To interpret the regression constant and coefficient:
- The regression constant (b) is the estimated value of the dependent variable (Price) when the independent variable (Weight) is zero. In this case, it represents the estimated price of a helmet with zero weight, which is not practical.
- The regression coefficient (m) indicates the change in the dependent variable (Price) for a one-unit increase in the independent variable (Weight). In this case, it represents how much the price of the helmet changes for each additional unit of weight.

To forecast a value for the dependent variable, you can use the regression equation. Simply plug in a specific value of the independent variable (Weight) into the equation and calculate the corresponding value of the dependent variable (Price).

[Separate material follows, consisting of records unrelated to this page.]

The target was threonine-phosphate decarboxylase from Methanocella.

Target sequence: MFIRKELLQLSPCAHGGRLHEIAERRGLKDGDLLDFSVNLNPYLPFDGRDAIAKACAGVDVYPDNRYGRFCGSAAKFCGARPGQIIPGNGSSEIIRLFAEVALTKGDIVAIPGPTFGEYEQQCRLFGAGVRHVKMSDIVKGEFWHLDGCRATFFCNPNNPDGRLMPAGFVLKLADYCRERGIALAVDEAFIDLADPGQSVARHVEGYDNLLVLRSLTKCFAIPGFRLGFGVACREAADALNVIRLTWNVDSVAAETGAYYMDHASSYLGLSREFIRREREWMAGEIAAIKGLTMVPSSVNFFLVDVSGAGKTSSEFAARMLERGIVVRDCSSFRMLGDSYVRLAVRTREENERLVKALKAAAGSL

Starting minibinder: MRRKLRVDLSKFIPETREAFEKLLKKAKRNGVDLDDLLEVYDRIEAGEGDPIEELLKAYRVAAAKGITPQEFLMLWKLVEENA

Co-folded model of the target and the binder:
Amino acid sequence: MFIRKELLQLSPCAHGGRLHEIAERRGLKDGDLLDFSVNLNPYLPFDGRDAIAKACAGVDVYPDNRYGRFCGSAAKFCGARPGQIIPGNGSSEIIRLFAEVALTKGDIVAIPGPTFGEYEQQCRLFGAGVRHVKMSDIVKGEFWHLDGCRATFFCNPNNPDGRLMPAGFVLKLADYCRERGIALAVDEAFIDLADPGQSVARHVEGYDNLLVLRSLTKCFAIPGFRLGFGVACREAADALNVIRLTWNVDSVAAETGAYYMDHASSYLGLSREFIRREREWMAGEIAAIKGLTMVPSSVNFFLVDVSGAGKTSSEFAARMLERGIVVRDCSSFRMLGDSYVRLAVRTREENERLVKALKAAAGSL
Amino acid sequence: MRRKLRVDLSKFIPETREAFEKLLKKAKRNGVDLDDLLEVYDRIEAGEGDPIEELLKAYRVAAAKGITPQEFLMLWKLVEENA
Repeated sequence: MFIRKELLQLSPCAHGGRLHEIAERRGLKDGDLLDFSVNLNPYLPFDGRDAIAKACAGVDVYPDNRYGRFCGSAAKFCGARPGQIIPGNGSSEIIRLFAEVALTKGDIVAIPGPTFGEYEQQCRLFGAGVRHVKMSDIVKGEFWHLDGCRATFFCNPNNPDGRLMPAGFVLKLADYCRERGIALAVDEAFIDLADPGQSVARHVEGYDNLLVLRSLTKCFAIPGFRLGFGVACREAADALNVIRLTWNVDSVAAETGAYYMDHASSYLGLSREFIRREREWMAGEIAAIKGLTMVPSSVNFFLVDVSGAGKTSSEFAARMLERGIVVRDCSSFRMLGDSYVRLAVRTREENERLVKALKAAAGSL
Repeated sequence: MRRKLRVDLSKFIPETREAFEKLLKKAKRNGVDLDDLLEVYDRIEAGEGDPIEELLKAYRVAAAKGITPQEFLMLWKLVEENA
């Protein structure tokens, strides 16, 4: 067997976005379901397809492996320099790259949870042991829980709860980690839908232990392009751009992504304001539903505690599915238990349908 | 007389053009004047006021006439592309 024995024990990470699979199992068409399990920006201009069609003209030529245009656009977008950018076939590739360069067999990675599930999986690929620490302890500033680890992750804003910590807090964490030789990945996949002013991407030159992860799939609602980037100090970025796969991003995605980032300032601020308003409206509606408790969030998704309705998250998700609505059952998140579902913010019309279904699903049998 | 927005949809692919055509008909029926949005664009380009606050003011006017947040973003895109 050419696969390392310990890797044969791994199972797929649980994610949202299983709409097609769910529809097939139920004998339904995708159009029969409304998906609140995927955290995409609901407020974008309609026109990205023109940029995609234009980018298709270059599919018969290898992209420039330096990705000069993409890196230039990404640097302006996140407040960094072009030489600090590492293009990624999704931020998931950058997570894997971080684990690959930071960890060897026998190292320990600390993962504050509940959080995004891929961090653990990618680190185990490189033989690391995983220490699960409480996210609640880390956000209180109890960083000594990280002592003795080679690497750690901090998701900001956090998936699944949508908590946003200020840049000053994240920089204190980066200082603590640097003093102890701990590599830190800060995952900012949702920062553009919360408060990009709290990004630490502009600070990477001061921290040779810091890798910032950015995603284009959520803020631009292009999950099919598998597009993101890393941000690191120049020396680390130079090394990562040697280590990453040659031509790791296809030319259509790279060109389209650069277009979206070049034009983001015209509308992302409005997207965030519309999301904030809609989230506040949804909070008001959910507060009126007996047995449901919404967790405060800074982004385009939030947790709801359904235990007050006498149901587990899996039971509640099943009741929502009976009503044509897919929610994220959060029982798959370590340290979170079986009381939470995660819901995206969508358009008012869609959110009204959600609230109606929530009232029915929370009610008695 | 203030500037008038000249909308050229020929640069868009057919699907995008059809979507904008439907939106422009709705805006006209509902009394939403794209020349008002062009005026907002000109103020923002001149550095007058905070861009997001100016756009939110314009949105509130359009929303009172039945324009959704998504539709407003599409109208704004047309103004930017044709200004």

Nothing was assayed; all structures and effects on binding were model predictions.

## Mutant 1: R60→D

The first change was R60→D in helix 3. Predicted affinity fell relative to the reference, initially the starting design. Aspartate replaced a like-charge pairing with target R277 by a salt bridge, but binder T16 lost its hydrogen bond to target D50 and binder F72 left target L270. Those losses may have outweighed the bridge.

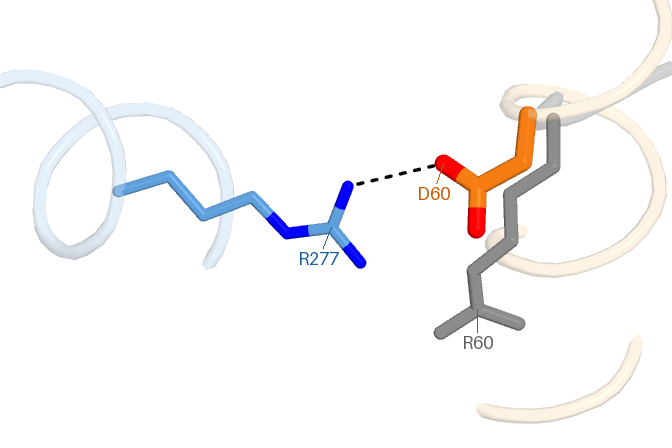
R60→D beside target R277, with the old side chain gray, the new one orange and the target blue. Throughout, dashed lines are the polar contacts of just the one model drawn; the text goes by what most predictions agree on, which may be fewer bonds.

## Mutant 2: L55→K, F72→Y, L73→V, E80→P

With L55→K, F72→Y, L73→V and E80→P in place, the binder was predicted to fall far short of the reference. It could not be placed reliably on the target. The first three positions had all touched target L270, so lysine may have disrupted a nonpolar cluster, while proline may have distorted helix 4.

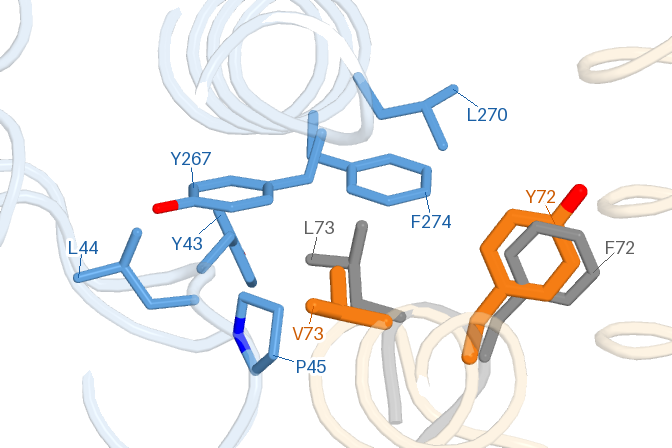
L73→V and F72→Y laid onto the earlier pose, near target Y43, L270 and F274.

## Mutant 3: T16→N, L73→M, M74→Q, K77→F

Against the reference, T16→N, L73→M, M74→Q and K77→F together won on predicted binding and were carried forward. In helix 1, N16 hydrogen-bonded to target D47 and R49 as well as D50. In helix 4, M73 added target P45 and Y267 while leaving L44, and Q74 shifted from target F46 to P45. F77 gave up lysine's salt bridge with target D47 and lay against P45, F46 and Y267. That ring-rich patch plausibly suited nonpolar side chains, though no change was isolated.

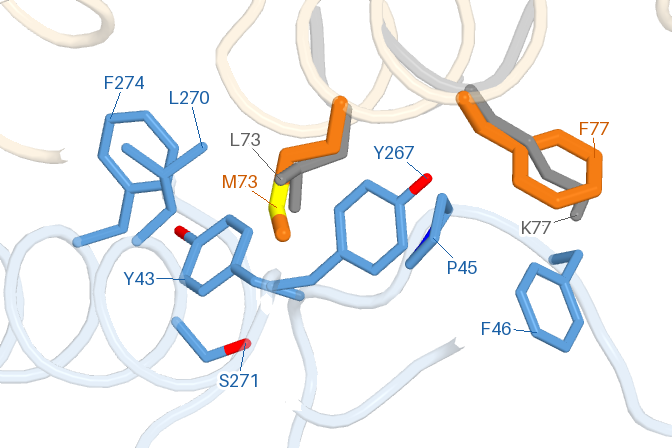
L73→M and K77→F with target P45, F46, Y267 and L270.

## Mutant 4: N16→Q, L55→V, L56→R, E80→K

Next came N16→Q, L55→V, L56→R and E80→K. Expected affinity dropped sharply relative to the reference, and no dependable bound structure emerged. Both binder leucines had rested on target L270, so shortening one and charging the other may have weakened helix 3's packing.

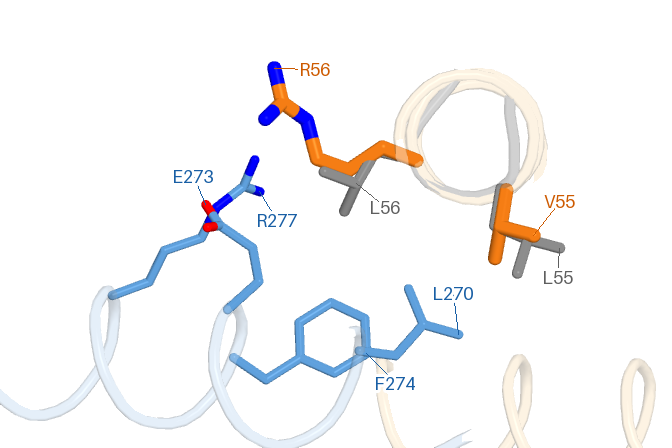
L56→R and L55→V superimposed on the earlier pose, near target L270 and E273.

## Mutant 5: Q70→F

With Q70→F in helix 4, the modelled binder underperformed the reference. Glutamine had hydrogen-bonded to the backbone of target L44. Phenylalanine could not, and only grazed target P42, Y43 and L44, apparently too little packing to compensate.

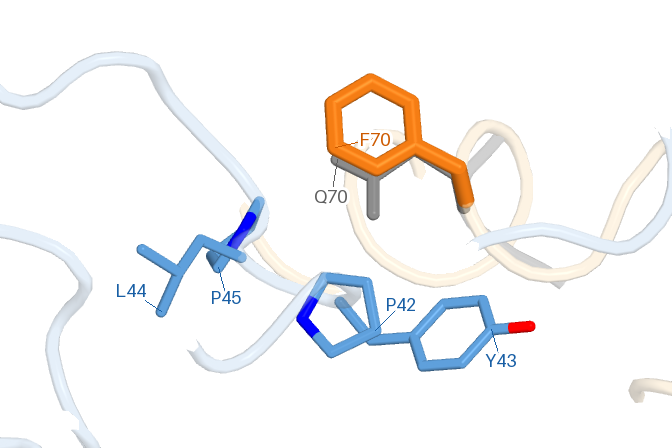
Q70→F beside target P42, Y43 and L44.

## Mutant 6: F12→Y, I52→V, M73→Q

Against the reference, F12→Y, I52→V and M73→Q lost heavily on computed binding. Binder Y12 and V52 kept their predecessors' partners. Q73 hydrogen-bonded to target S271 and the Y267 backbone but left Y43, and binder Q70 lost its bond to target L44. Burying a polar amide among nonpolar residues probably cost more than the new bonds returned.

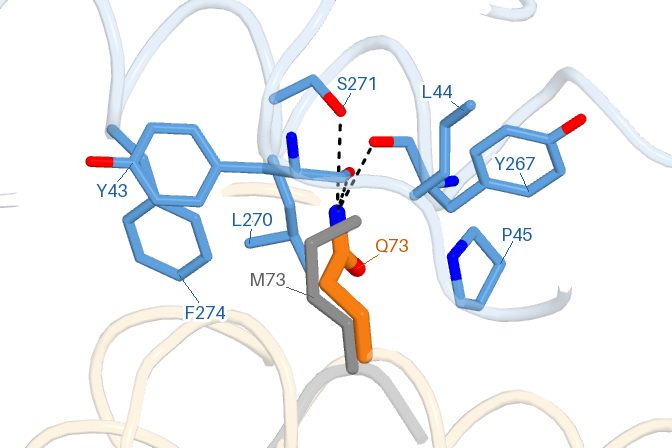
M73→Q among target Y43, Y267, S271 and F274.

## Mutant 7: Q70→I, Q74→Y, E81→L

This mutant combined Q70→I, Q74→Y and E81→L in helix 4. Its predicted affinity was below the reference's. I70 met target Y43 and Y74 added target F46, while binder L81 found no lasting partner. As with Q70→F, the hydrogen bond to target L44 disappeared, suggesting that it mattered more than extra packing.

To test the significance of the regression coefficient and the overall significance of the regression equation:
- Excel does not provide direct tests for significance in the LINEST function output. However, you can calculate the p-values for the regression coefficient using the t-distribution and the degrees of freedom (N-2).
- To test the overall significance of the regression equation, you can use the F-test. This compares the regression sum of squares (SSR) to the residual sum of squares (SSE) in order to determine if the model is statistically significant.

To calculate the coefficient of determination (R-squared), you can use the R^2 formula =SSR/SST, where SSR is the sum of squares due to regression and SST is the total sum of squares. This value ranges from 0 to 1 and represents the proportion of the dependent variable's variability that can be explained by the independent variable.

Regarding violations of the general linear model, check for assumptions such as linearity, independence, constant variance, and normality of residuals. These assumptions can be assessed by examining residual plots and statistical tests, such as the Jarque-Bera test or the Shapiro-Wilk test. If any assumptions are violated, it may affect the validity of the results and interpretations.